Living in the Promise
Jay and I began the IVF process for our second child in August of 2018. My body responded terribly to the treatments; it made me beyond exhausted in every way, and sick for months. But through the exhaustion, unexpected complications and delays, we were able to go through with the final procedure. We found out a week and a half later that it had succeeded—we were pregnant!
On our four year wedding anniversary, we went in for an ultrasound and were told that at seven weeks, there was no longer a viable sack. We had lost the baby.
Months of planning, preparing, and dealing with exhaustion and sickness all seemed to be wasted. We knew the Lord had led us to IVF, but we were absolutely devastated. Why give us the joy and hope of pregnancy just to take it away? But ultimately, we remained rooted in the Lord, knowing that He is always good. God spoke to us, telling us that this situation would be a catalyst for things to come.
We had indescribable peace the month after our miscarriage. God held us so tightly through all the tears, prayers, and sleepless nights. We had to believe what the Lord had spoken over us, that greater things were to come. During this time I had attended School of the Spirit at Radiant, and received my own prayer language. Every day I would pray this way, pleading with the Lord to bless us with a successful pregnancy. A few weeks passed and it was time to begin the IVF process again.
Two days before the treatment began, I felt the Spirit come over me, and I heard God say that he would bless us with what we’ve been praying for. It was so intense that I wept, knees on the floor. I was so thankful! I was so ready to start IVF again and watch His promise unfold.
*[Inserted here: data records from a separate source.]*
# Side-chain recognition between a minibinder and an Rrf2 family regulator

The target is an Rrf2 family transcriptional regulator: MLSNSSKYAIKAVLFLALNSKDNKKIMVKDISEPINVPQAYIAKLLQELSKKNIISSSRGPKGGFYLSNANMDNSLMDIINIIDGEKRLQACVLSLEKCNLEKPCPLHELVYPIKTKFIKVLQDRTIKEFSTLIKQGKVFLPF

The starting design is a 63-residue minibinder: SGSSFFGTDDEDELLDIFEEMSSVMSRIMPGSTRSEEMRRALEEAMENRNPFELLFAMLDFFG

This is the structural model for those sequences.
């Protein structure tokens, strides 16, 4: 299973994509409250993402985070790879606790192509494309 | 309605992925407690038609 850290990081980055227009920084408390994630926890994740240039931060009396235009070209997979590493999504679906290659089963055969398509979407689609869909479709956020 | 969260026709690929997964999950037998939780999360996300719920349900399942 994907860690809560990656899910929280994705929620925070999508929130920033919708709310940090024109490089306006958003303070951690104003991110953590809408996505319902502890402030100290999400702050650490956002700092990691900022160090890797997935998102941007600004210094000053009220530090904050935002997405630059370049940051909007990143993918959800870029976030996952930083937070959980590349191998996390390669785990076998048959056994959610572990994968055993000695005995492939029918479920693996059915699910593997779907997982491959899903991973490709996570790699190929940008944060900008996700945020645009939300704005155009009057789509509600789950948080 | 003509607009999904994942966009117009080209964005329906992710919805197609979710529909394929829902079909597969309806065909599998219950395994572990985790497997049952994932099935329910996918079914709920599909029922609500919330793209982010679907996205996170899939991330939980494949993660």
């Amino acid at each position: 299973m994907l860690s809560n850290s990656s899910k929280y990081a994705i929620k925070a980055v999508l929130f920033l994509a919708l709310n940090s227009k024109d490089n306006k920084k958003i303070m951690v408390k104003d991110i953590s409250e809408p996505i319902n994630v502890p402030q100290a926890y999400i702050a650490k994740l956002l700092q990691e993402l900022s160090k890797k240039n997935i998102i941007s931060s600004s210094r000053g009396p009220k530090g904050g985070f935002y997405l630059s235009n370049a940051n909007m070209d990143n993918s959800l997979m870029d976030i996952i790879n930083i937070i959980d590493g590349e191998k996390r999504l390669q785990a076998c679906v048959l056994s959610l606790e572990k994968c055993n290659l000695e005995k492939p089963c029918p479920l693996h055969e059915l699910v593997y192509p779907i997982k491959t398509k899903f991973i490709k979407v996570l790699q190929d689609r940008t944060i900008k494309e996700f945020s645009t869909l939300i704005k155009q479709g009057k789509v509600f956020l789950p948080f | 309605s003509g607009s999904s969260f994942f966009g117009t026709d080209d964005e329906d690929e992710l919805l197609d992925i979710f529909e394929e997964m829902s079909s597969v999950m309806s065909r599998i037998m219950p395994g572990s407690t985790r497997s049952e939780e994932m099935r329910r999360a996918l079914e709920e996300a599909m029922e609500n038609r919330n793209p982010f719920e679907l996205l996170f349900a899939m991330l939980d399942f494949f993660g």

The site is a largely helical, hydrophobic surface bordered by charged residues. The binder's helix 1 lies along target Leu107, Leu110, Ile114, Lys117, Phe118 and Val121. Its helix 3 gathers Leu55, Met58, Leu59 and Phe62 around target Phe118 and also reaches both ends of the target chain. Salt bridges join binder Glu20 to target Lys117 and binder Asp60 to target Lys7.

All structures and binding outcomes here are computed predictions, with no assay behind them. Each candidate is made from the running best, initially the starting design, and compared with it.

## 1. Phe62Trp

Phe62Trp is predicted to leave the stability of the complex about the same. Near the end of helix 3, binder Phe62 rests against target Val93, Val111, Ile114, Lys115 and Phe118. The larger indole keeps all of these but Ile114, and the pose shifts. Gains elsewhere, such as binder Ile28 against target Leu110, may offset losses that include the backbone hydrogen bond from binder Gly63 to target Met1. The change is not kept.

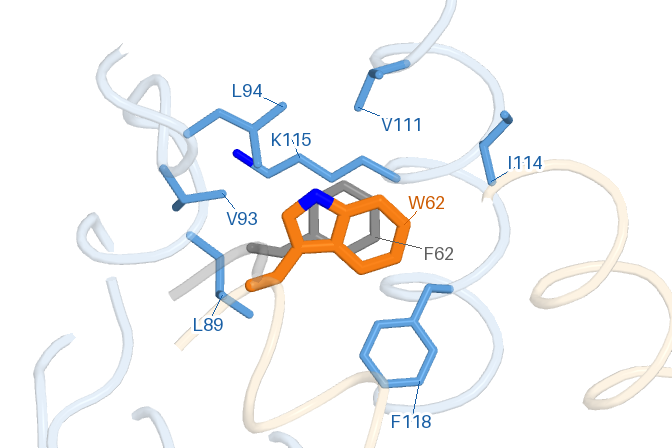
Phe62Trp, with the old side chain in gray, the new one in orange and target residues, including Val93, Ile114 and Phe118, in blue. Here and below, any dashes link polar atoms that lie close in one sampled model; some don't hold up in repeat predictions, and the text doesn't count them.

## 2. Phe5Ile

We started the treatment, and began with the injections that would suppress hormones to allow me to have a menstrual cycle. Excited and expectant, we awaited the results. But yet again, my body did not function according to plan. We had only just begun, and I already felt that my body was failing. I pleaded with God to help us remain peaceful and hopeful while we waited for a plan from our doctor. The promise God had just given me seemed to be vanishing right before my eyes.
Forty-five minutes later I received a call from a nurse. “Are you sitting down?,” she asked. I was so confused; what more bad news could she possibly have to give me? As I was preparing myself for the worst she said, “Congratulations, you’re pregnant!” I was completely shocked.
We couldn’t believe it! I hadn’t had a natural menstrual cycle since 2008, and have never naturally ovulated. Even if I could naturally ovulate, there’s no way that I would have been ovulating that month because of all the hormone suppressants I was on. And on top of that, the doctors explained to me that if I ever conceived, the baby wouldn’t survive unless I was on a specific medication.
God had answered our prayers in a way that we never could have imagined! When they drew my blood, my hormone levels were all above normal, even while being on hormone suppressants! We were witnessing the unthinkable miracle and blessing of a natural pregnancy!
We were absolutely blown away by God’s power and the gift of our second child, and were beyond thankful for the body of Christ during this time. If it wasn’t for all the outstanding prayer partners, pastors, and the School of the Spirit course we took before this whole ordeal, we wouldn’t have this testimony. Today, we are running an infertility and miscarriage ministry called Miracle Growers Ministry, which was completely inspired by the Lord and His work in our lives. With this ministry, we are forever blessed to share this story of God’s faithfulness and miraculous work for the rest of our lives.
We will forever praise His name, and thank Him for Radiant Church!